Problem details: Could you write out the opening lines of the data, word for word, stopping after the line that contains "Design 1. We"?
☆ ☆ ☆ ☆
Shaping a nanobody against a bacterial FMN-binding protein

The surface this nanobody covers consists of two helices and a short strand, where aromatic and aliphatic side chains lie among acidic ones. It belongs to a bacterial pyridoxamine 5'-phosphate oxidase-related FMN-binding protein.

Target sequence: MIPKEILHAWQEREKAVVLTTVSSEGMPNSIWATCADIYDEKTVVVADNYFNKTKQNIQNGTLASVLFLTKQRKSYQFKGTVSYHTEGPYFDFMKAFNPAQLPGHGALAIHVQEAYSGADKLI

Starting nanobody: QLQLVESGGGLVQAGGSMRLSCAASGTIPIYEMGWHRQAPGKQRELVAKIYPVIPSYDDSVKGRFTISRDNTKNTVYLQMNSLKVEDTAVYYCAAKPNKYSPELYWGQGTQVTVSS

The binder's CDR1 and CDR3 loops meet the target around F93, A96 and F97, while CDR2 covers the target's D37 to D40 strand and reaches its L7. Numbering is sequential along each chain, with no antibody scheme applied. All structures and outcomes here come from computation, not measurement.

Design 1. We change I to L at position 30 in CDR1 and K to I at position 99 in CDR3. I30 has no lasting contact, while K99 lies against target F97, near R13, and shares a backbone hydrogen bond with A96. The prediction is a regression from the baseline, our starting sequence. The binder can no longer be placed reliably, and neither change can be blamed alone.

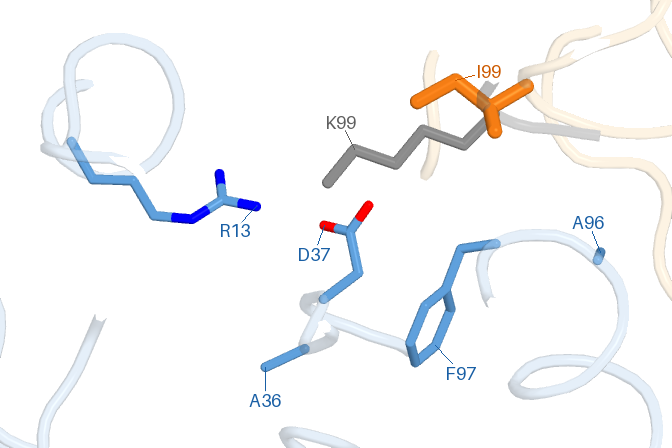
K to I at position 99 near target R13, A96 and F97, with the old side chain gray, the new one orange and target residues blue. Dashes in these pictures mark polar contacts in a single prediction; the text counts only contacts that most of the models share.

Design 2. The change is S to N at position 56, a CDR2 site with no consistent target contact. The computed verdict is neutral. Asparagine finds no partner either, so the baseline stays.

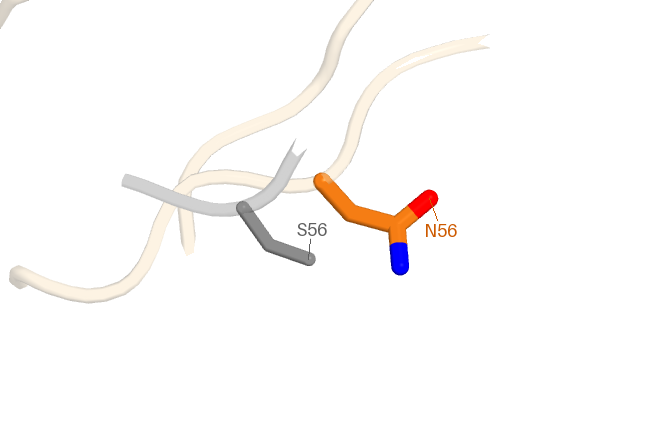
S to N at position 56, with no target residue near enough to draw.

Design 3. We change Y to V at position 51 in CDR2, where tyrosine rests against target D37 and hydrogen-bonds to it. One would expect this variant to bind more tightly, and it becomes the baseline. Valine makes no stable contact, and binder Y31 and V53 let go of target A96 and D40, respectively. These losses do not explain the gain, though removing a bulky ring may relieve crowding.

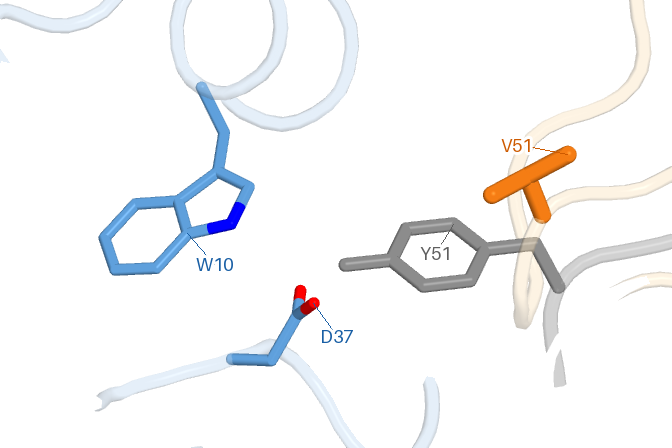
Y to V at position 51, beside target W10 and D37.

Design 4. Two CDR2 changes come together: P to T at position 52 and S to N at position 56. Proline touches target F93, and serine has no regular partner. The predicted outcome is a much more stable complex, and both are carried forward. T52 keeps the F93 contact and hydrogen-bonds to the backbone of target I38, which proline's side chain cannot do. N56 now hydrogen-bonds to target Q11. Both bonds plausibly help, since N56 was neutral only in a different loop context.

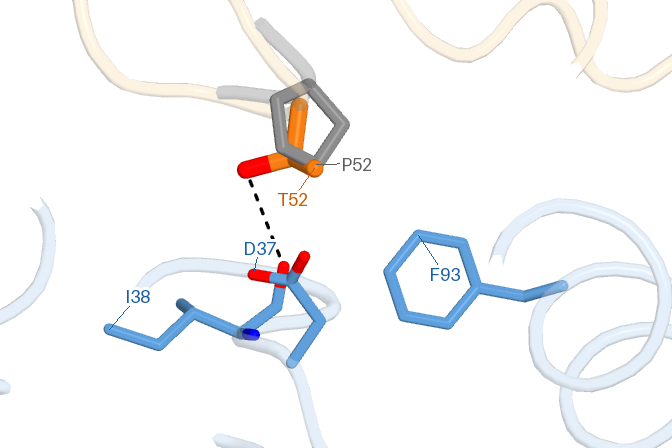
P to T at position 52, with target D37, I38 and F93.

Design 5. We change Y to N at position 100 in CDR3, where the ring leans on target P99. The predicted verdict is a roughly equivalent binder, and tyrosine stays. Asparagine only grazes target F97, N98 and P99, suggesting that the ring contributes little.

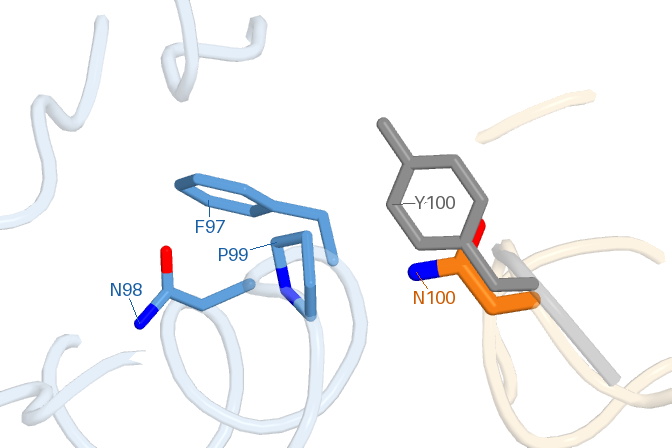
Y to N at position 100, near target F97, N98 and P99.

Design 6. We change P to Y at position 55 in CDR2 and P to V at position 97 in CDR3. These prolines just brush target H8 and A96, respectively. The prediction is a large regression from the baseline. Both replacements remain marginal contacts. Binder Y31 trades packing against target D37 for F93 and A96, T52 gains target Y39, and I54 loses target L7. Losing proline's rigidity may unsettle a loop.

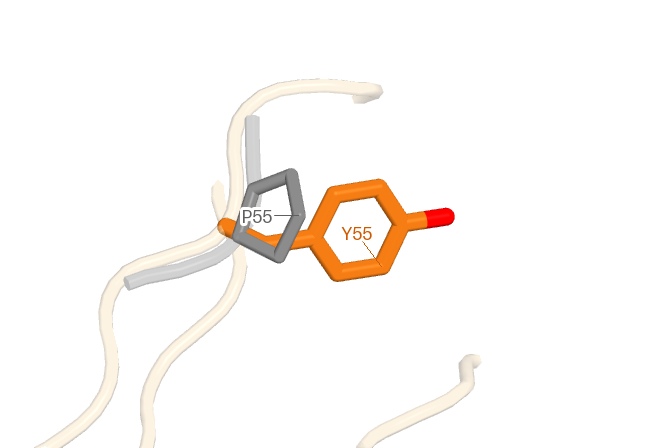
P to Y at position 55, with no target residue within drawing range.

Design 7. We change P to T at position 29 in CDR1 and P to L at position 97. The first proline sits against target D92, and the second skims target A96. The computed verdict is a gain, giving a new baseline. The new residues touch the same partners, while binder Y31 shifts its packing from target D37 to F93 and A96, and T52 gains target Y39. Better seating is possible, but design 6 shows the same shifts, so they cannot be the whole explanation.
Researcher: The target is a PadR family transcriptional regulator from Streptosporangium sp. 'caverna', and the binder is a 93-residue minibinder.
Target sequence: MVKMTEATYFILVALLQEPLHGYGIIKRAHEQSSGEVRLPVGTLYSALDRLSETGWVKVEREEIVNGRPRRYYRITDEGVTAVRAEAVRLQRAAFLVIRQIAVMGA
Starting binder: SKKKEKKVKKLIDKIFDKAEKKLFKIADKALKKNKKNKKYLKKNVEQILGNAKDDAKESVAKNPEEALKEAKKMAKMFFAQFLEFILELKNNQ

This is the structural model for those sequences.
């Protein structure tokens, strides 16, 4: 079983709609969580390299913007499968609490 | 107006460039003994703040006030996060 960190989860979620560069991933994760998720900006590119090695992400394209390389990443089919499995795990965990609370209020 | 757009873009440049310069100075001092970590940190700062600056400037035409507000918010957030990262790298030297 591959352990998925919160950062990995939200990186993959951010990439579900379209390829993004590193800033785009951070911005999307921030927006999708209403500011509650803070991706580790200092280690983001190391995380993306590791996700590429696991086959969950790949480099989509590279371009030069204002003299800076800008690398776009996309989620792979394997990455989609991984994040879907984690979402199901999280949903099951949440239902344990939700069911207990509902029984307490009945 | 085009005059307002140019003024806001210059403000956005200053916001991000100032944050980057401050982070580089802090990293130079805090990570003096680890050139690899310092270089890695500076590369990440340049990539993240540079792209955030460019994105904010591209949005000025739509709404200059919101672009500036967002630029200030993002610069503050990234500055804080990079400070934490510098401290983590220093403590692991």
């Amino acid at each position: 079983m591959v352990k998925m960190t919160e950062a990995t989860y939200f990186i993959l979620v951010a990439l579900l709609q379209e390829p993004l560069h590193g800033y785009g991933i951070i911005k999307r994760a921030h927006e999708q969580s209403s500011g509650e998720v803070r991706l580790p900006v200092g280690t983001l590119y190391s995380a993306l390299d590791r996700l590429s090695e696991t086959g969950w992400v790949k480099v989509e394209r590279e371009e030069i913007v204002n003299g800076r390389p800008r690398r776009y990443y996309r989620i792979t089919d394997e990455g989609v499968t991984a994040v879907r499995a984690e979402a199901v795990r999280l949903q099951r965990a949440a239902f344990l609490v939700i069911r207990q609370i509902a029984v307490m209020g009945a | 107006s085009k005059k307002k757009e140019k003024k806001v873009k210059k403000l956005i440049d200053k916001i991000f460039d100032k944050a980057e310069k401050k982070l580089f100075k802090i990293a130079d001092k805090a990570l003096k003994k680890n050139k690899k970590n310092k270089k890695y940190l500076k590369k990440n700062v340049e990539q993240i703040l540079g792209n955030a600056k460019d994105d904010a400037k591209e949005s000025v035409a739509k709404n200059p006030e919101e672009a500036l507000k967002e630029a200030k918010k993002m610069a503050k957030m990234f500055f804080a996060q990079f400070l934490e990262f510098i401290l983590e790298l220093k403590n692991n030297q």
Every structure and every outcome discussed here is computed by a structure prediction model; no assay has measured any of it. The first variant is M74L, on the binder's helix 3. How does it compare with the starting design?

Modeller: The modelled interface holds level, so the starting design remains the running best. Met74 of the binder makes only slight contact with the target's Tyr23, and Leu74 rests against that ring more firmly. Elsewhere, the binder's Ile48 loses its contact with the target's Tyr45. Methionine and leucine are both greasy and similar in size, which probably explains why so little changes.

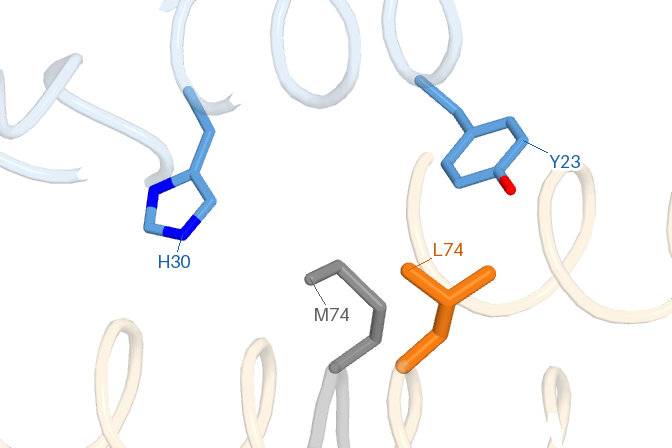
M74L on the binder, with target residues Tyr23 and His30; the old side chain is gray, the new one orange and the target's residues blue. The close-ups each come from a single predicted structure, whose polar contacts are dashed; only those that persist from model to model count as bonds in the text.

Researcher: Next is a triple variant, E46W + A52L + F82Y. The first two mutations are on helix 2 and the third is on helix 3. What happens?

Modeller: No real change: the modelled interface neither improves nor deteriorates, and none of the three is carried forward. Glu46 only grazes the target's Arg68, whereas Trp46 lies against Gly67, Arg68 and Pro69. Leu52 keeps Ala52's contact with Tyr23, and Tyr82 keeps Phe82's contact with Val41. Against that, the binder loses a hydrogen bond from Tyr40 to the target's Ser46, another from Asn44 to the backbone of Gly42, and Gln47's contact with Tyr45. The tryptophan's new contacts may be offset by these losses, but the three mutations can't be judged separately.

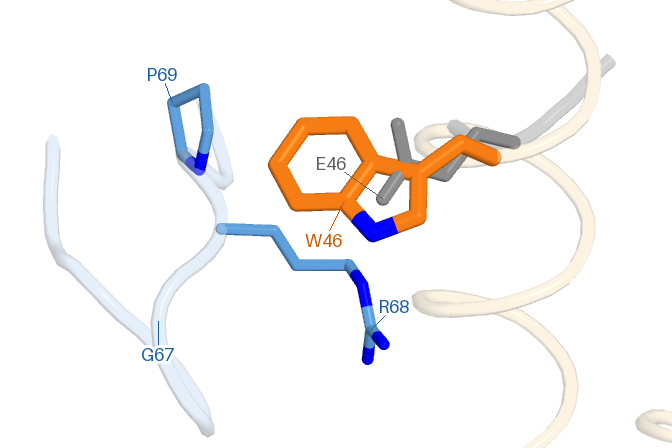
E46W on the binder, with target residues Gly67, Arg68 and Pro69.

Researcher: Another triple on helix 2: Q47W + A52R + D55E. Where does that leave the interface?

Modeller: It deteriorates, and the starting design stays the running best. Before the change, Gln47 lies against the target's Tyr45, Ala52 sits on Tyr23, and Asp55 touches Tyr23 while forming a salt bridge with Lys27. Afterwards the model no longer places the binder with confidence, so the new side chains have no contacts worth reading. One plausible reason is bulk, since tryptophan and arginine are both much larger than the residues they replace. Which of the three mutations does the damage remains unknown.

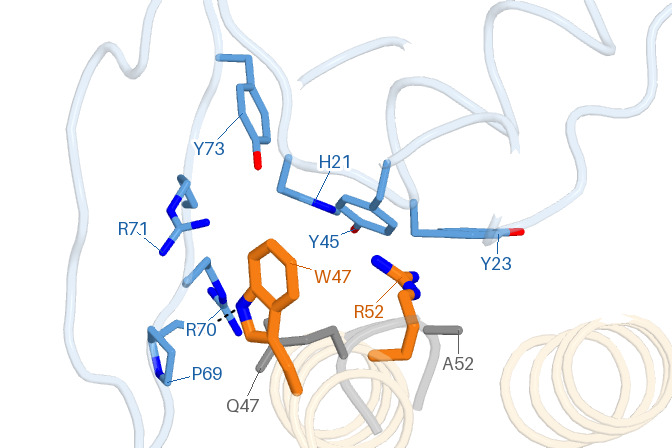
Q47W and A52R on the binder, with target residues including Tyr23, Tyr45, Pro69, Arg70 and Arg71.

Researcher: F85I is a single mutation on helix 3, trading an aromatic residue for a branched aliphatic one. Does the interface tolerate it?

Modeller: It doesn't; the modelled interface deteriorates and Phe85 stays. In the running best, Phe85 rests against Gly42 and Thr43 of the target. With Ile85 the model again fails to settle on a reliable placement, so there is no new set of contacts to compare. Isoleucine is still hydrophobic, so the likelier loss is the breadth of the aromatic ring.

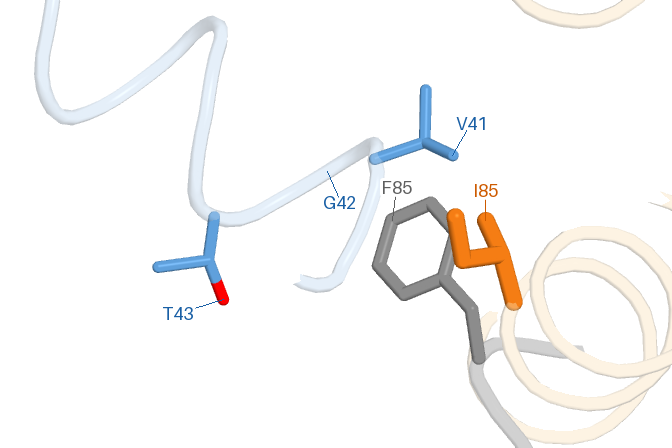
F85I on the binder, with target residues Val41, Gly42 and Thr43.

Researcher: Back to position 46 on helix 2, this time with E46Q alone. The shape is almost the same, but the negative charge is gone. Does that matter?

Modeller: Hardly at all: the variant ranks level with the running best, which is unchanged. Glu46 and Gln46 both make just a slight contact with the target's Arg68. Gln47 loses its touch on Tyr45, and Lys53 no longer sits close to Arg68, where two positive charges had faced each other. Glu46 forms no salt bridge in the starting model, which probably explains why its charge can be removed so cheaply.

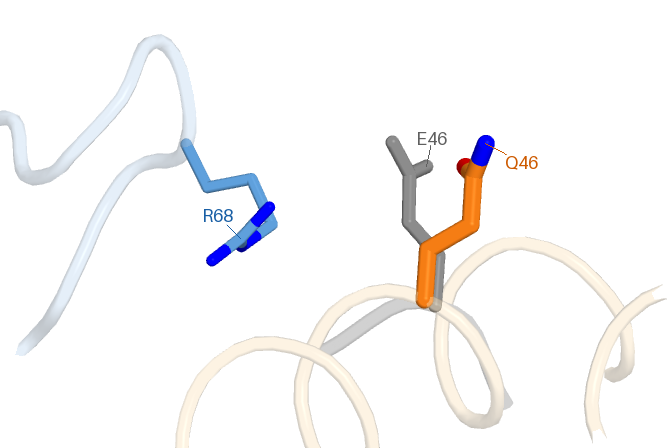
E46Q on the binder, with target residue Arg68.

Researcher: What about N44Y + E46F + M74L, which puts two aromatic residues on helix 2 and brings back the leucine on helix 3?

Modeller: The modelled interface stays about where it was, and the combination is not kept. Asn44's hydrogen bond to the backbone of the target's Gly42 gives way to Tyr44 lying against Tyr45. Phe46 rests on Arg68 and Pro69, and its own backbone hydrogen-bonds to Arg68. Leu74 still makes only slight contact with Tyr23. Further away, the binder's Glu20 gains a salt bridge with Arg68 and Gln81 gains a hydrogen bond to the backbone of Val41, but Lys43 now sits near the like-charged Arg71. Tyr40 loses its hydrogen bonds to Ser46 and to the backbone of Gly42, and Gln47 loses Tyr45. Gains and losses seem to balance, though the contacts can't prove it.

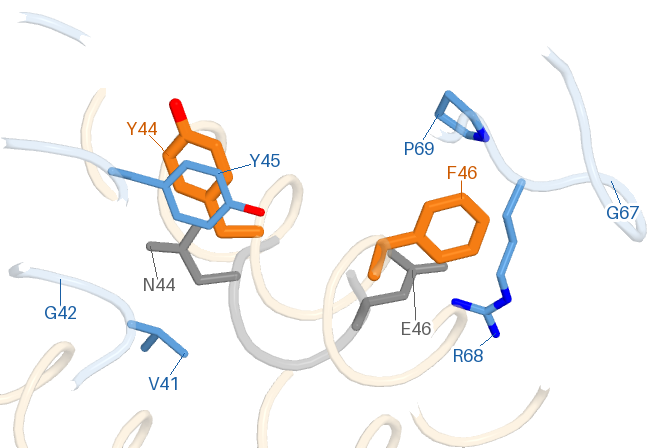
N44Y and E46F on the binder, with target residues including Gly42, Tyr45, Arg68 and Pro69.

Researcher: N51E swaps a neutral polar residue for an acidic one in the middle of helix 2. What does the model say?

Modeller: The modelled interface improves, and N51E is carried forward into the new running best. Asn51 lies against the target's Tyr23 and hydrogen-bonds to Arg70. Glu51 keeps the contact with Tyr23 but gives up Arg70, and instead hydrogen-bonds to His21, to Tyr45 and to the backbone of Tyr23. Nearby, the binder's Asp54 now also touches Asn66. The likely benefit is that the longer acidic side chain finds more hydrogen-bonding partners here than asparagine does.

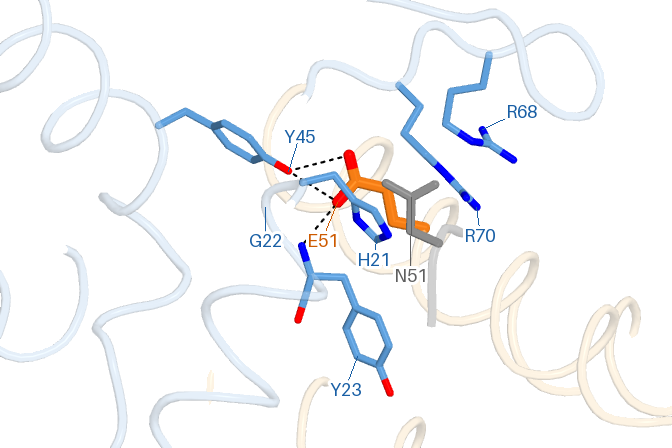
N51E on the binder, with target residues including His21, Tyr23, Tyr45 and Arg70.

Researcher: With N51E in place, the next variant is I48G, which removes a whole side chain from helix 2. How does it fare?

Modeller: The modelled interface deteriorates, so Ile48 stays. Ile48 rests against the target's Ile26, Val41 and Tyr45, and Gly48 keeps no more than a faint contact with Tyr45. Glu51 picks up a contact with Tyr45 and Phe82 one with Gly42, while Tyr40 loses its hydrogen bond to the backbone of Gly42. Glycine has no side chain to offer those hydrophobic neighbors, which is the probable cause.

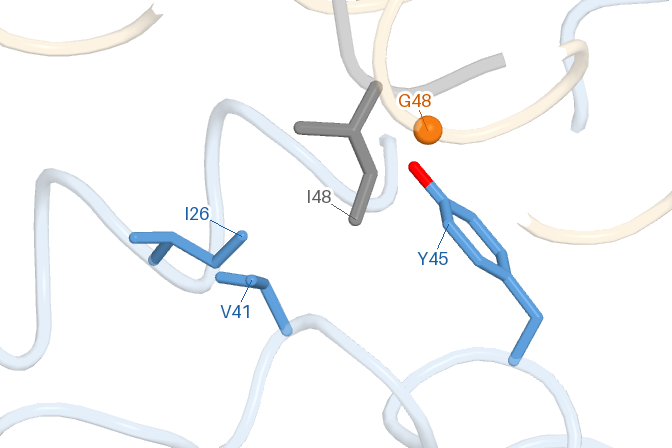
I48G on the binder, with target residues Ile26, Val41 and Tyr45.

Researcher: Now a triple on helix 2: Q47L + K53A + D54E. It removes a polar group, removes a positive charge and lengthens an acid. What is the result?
☆ ☆ ☆ ☆
Answer to the exercise:
Shaping a nanobody against a bacterial FMN-binding protein

The surface this nanobody covers consists of two helices and a short strand, where aromatic and aliphatic side chains lie among acidic ones. It belongs to a bacterial pyridoxamine 5'-phosphate oxidase-related FMN-binding protein.

Target sequence: MIPKEILHAWQEREKAVVLTTVSSEGMPNSIWATCADIYDEKTVVVADNYFNKTKQNIQNGTLASVLFLTKQRKSYQFKGTVSYHTEGPYFDFMKAFNPAQLPGHGALAIHVQEAYSGADKLI

Starting nanobody: QLQLVESGGGLVQAGGSMRLSCAASGTIPIYEMGWHRQAPGKQRELVAKIYPVIPSYDDSVKGRFTISRDNTKNTVYLQMNSLKVEDTAVYYCAAKPNKYSPELYWGQGTQVTVSS

The binder's CDR1 and CDR3 loops meet the target around F93, A96 and F97, while CDR2 covers the target's D37 to D40 strand and reaches its L7. Numbering is sequential along each chain, with no antibody scheme applied. All structures and outcomes here come from computation, not measurement.

Design 1. We change I to L at position 30 in CDR1 and K to I at position 99 in CDR3. I30 has no lasting contact, while K99 lies against target F97, near R13, and shares a backbone hydrogen bond with A96. The prediction is a regression from the baseline, our starting sequence. The binder can no longer be placed reliably, and neither change can be blamed alone.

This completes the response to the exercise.